The plans are in response to an executive order signed by President Joe Biden on his first day in office, which directed federal agencies to reconsider how their programs may contribute to inequity.
“Advancing equity isn’t a project that can be completed in a year. In a statement released Thursday, Biden stated, “It’s a generational commitment.” “These plans represent a significant step forward in the Biden Harris administration’s efforts to make America’s promise a reality for every American, and I mean every American.”
Senior administration officials told reporters that about 90 federal agencies, including major cabinet agencies like the Department of Justice, Department of Commerce, and Department of Defense, released a “Equity Action Plan.” Increased coordination with tribal governments, expanded procurement for minority-owned small businesses, and increased civil rights enforcement were all part of the plans.
“Equity goes to the heart of our success as a nation,” Susan Rice, the head of the Domestic Policy Council who has led efforts in this area, said at a White House event on Thursday.
“Our broader economy is corroded when the average black family has one-eighth the wealth of the average white family,” Rice said. “When at least 35 percent of Americans in rural and tribal communities lack adequate high speed internet that restricts growth and competitiveness well beyond rural America, we must reject a zero-sum mentality and recognize the reality backed up by economic research, that a rising tide really does lift all boats.”
At the event, Agriculture Secretary Tom Vilsack announced that the USDA would take steps such as allocating $350 million for no-match grant opportunities for tribal communities and other groups that have previously been unable to access department programs.

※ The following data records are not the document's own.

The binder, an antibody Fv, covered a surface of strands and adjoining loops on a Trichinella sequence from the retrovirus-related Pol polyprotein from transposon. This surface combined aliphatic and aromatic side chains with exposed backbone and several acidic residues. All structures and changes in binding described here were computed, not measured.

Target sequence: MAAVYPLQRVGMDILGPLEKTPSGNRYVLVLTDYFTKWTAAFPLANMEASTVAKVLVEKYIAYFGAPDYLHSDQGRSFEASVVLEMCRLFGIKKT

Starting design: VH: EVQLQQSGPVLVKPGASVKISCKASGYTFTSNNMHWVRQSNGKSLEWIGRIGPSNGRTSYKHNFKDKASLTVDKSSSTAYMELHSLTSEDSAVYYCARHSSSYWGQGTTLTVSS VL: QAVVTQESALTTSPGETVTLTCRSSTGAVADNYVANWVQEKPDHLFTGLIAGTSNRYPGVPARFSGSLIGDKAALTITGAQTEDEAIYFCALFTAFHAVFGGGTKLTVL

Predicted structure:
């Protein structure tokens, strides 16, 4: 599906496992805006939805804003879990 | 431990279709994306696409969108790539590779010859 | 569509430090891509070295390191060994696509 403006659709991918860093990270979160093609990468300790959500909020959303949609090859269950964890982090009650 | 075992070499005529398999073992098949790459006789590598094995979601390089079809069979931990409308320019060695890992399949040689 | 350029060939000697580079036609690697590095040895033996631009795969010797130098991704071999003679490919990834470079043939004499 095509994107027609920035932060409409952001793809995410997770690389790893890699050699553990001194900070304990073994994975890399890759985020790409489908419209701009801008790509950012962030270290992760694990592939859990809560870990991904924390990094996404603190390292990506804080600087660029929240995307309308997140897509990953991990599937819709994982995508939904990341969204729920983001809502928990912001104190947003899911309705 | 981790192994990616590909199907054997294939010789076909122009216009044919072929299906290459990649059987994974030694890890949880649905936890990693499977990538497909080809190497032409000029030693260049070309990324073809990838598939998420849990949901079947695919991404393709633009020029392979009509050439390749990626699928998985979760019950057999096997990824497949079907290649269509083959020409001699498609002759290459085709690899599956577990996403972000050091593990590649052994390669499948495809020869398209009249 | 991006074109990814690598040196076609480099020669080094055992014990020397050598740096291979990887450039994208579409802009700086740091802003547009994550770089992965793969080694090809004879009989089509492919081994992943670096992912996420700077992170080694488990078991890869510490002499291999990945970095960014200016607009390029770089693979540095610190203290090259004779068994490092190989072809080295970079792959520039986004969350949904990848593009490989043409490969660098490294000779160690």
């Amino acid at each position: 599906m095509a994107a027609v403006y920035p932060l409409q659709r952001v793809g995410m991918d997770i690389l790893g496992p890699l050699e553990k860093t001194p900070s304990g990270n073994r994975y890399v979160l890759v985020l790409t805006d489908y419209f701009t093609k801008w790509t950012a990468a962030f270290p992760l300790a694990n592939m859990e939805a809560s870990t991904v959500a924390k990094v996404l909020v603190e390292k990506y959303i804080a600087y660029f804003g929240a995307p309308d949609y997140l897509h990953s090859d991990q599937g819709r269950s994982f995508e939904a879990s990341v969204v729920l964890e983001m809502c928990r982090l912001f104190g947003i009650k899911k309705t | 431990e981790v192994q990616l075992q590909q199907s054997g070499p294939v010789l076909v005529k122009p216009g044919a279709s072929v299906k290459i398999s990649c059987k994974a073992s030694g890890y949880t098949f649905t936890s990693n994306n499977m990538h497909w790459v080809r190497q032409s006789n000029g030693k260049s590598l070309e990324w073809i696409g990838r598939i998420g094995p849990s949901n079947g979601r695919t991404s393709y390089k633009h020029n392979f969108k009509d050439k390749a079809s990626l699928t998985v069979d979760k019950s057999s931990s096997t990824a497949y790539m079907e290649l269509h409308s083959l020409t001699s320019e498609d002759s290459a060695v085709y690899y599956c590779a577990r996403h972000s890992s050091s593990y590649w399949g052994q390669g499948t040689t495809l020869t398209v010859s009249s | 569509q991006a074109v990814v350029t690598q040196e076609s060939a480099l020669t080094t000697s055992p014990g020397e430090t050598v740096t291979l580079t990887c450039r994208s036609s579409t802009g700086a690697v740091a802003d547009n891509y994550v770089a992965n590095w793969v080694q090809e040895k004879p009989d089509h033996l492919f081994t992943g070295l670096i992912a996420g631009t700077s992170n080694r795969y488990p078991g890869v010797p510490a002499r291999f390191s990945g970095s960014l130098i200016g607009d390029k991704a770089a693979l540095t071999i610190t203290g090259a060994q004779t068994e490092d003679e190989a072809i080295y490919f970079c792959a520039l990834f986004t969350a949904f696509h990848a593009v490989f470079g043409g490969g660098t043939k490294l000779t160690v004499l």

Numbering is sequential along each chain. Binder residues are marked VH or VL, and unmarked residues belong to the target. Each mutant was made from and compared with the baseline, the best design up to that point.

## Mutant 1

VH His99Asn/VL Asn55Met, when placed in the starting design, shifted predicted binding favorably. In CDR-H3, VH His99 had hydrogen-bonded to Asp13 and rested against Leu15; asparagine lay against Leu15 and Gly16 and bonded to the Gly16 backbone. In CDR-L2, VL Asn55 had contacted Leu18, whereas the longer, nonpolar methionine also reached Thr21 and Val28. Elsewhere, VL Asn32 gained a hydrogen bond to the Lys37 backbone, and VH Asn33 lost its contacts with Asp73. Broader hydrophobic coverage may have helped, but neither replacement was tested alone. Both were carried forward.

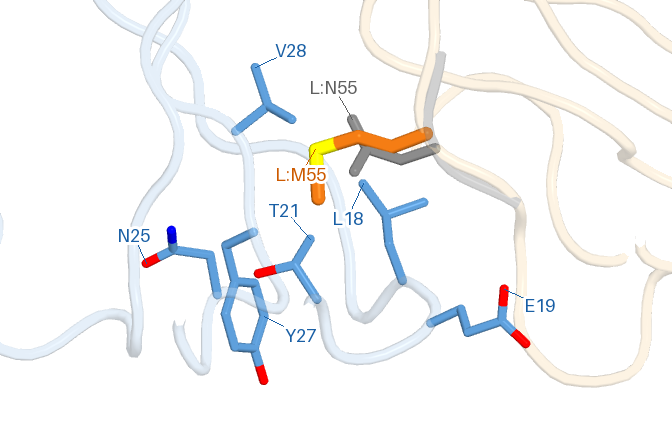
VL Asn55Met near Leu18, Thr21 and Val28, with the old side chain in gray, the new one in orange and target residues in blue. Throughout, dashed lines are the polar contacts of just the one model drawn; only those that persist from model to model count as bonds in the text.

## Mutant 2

The department also intends to improve its small-farmer loan program by adding more language services and streamlining the application process. The Department of Health and Human Services intends to streamline the application process for the Women, Infants, and Children nutrition assistance program.
In a blog post, Labor Secretary Marty Walsh stated that immigrant workers, minorities, and women workers are more vulnerable to wage and hour violations. The department intends to beef up wage and hour enforcement, streamline grant application processes, and collaborate more closely with underserved community groups.
“Our economy has left far too many workers behind for far too long,” Walsh wrote.
To reduce infant mortality among Black and Native American Medicaid or Children’s Health Insurance Program enrollees, the Department of Health and Human Services plans to increase funding for postpartum care.
The administration also issued new rulemaking guidance for agencies from the Office of Management and Budget. The memorandum applies to all executive branch rulemaking and mandates that administrative burdens such as paperwork, interviews, and recertification for public benefit programs be reduced.
The guidance would also tell agencies to think about publishing information in more languages, allowing people to communicate with agencies in a variety of ways, and providing more support for people with disabilities.
The announcements, according to senior administration officials, did not include executive actions on student loans, police powers, or voting rights. Advocates have been pleading with the Biden administration for months to forgive student loan debt and other issues.
Other steps taken by the administration include extending the student loan repayment pause until August 31 and executive actions restricting police use of chokeholds, according to a senior administration official.
On the campaign trail, Biden promised executive action to address racial equity as the coronavirus pandemic disproportionately affected minority communities and protests over Minneapolis police officer George Floyd’s killing rocked the country. Activists credited Biden’s backing from minority communities with his victories in key states like Arizona and Georgia. Nationwide, Black voters backed him by an 84 percent margin, Asian voters by a 44 percent margin and Hispanic voters by a 21 percent margin, according to an exit poll by Pew Research Center.